┌────────

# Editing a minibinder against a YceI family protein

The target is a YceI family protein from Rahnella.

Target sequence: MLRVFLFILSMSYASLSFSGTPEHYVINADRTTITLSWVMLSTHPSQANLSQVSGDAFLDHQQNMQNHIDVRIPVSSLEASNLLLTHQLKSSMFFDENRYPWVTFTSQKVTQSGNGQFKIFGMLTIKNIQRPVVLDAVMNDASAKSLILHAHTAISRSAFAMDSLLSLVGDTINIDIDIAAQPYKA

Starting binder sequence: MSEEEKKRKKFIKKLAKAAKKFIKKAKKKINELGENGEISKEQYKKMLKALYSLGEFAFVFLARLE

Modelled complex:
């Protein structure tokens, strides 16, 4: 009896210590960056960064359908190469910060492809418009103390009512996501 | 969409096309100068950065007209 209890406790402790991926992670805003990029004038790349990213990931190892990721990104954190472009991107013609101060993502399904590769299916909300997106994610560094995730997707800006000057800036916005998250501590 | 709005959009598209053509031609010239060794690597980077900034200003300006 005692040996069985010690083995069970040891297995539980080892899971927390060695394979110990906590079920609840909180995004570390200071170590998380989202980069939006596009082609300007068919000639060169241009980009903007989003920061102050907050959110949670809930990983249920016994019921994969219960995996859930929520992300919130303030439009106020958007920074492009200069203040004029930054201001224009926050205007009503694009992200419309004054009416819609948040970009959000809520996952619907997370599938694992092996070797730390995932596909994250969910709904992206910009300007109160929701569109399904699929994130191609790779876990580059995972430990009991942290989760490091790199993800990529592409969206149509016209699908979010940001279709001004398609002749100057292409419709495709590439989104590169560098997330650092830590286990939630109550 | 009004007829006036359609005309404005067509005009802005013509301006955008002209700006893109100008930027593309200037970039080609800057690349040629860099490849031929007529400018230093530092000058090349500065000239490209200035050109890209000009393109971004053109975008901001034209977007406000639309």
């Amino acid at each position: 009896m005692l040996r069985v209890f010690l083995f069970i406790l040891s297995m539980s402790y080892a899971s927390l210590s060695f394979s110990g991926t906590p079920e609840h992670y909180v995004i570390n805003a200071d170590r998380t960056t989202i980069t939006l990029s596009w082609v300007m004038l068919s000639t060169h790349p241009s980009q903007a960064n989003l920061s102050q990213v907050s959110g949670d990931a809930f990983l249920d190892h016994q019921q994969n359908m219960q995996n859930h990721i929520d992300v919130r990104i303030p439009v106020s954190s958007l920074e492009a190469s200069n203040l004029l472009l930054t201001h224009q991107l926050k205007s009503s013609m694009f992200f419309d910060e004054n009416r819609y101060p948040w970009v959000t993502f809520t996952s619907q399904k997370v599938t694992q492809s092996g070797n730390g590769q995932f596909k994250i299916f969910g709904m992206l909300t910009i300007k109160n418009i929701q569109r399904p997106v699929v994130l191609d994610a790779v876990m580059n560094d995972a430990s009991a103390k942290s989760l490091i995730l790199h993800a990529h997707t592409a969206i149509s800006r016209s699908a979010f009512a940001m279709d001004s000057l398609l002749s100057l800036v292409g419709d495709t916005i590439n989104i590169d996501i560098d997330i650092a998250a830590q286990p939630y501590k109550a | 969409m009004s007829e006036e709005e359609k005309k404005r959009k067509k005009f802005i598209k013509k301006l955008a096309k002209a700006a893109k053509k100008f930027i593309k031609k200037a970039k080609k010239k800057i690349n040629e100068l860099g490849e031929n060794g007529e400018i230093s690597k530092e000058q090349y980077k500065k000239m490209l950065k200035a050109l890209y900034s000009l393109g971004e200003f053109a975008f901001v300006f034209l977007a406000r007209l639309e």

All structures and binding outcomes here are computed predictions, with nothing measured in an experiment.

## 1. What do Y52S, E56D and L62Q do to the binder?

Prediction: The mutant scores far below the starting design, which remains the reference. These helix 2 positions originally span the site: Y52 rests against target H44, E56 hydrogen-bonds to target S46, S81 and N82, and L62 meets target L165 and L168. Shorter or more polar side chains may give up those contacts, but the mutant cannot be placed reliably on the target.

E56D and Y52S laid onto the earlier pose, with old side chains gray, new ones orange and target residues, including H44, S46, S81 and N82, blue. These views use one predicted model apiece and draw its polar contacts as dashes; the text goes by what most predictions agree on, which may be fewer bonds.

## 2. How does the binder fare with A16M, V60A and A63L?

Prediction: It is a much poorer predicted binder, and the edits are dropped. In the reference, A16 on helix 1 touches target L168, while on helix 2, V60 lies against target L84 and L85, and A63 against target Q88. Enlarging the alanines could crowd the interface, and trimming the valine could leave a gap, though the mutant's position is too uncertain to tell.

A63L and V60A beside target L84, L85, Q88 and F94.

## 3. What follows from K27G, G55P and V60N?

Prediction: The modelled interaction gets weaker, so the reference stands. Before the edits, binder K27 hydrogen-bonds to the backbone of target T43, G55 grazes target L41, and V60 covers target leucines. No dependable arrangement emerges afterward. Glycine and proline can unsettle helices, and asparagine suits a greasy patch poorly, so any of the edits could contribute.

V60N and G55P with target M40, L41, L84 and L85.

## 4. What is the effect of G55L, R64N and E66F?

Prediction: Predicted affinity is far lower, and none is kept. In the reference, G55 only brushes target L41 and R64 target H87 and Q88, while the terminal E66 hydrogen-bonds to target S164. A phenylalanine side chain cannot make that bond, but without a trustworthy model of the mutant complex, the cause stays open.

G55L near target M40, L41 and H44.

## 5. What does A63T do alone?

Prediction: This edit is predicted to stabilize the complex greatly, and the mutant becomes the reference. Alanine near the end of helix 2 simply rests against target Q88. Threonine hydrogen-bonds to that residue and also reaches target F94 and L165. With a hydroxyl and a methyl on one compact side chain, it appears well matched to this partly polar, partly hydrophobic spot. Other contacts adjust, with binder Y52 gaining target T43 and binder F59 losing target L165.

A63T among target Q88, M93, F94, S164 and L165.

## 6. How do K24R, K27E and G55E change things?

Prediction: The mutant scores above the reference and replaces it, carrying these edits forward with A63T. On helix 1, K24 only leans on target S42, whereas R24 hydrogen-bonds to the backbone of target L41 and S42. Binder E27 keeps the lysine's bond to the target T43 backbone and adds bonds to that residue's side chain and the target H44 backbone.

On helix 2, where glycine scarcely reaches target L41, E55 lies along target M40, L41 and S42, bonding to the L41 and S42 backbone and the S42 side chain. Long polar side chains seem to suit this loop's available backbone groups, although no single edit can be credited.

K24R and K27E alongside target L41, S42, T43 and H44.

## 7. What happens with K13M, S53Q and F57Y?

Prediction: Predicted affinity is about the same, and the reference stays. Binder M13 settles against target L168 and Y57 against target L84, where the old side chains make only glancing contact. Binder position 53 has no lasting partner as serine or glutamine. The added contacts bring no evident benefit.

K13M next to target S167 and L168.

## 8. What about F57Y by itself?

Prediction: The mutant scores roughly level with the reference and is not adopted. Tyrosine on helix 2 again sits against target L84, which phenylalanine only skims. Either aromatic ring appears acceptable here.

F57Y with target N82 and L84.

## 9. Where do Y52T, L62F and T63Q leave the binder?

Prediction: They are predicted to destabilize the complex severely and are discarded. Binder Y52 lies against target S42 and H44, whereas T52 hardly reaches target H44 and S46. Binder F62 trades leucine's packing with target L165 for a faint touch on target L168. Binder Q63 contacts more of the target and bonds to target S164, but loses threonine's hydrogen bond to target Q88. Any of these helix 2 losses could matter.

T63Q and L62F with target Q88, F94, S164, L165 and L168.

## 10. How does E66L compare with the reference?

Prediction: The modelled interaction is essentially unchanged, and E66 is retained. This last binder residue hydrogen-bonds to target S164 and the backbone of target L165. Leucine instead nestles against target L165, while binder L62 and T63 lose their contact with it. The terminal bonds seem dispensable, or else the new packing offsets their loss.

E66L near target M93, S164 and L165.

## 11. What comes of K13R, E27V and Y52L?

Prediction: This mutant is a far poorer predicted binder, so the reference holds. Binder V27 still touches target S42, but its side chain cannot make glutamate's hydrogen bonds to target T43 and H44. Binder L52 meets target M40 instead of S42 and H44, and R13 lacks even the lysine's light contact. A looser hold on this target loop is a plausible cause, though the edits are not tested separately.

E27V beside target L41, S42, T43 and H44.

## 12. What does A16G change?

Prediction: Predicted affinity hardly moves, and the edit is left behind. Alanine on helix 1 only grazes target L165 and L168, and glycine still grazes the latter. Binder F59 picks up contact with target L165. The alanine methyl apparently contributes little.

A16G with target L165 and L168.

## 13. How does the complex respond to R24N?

└────────

#### Task objective
Beginning with the line that holds "E27V beside target L41, S42, T43 and H44." and ending with the last line of the material, retype each line exactly and output nothing else.

#### Task output
E27V beside target L41, S42, T43 and H44.

## 12. What does A16G change?

Prediction: Predicted affinity hardly moves, and the edit is left behind. Alanine on helix 1 only grazes target L165 and L168, and glycine still grazes the latter. Binder F59 picks up contact with target L165. The alanine methyl apparently contributes little.

A16G with target L165 and L168.

## 13. How does the complex respond to R24N?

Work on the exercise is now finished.